● Brief:
Taking the line with "The site spanned" as the first and the line with "## 1. Glutamine 23 to arginine" as the last, set down exactly every line in that range from the entries below, and no more.
*** Opening of Material shown ***
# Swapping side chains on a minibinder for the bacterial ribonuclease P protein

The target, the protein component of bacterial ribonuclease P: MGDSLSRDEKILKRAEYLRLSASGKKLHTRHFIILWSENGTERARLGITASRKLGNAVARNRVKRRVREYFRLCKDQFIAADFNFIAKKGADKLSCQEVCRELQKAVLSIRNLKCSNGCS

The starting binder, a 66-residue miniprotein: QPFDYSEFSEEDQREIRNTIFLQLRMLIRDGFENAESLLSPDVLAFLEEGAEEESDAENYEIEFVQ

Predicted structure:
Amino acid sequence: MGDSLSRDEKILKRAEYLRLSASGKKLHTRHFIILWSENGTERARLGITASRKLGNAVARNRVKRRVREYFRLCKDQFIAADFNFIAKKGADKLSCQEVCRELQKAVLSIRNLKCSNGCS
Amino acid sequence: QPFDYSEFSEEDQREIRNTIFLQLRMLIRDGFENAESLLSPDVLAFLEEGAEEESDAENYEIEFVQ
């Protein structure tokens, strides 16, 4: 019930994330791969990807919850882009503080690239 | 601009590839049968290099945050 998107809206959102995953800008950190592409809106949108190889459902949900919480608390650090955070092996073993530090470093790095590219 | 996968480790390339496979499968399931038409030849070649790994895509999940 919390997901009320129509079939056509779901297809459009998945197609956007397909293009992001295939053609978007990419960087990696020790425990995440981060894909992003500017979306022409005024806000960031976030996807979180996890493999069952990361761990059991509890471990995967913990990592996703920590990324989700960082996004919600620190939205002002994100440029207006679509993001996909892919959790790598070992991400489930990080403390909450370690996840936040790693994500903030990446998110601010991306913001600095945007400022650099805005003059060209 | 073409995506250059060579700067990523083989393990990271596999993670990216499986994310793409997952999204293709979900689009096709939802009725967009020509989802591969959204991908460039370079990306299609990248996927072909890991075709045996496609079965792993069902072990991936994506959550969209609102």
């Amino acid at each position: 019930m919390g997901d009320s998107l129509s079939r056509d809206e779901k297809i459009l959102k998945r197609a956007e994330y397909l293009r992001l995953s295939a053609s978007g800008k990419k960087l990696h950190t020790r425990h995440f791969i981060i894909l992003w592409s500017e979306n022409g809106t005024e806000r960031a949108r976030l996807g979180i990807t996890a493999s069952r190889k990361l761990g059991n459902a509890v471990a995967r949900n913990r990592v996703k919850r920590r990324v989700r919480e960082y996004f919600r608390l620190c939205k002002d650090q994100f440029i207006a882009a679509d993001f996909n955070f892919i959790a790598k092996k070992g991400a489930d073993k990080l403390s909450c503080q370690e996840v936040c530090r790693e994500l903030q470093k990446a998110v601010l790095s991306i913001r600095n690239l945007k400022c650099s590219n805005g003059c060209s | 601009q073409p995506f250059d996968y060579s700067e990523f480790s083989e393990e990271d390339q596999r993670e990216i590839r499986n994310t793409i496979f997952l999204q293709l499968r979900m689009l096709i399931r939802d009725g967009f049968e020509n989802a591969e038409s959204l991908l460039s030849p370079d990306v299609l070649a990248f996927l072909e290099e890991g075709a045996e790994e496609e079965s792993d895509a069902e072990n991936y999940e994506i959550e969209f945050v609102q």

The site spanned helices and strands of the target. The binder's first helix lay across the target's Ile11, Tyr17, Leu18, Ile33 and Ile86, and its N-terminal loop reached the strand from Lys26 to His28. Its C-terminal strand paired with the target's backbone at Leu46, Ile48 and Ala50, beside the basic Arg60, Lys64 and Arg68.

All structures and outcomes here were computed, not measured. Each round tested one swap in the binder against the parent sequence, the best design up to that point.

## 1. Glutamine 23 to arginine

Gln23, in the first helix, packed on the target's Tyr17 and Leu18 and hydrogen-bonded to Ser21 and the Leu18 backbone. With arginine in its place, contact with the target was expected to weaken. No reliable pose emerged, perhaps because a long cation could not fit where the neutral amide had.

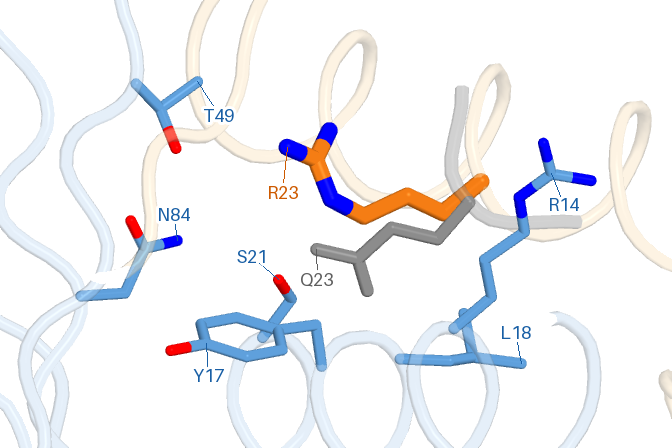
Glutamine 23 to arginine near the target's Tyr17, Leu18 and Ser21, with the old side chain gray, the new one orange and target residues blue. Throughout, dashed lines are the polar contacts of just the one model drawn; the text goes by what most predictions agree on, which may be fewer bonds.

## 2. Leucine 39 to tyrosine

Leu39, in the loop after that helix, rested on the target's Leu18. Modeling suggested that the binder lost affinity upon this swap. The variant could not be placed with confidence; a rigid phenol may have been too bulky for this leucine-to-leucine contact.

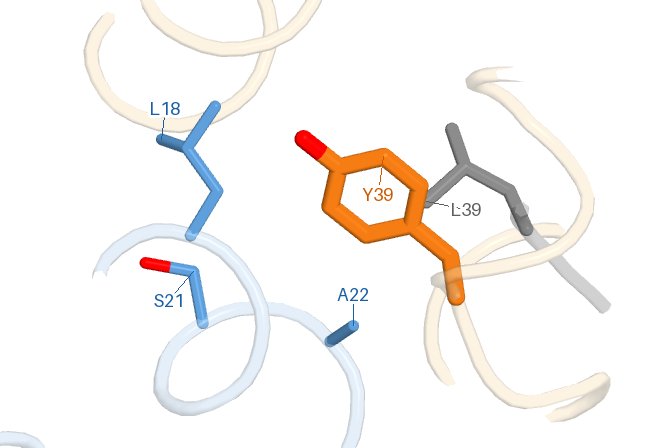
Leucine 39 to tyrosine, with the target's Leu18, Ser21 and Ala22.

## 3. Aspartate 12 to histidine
*** Close of Material shown ***
● Answer box:
The site spanned helices and strands of the target. The binder's first helix lay across the target's Ile11, Tyr17, Leu18, Ile33 and Ile86, and its N-terminal loop reached the strand from Lys26 to His28. Its C-terminal strand paired with the target's backbone at Leu46, Ile48 and Ala50, beside the basic Arg60, Lys64 and Arg68.

All structures and outcomes here were computed, not measured. Each round tested one swap in the binder against the parent sequence, the best design up to that point.

## 1. Glutamine 23 to arginine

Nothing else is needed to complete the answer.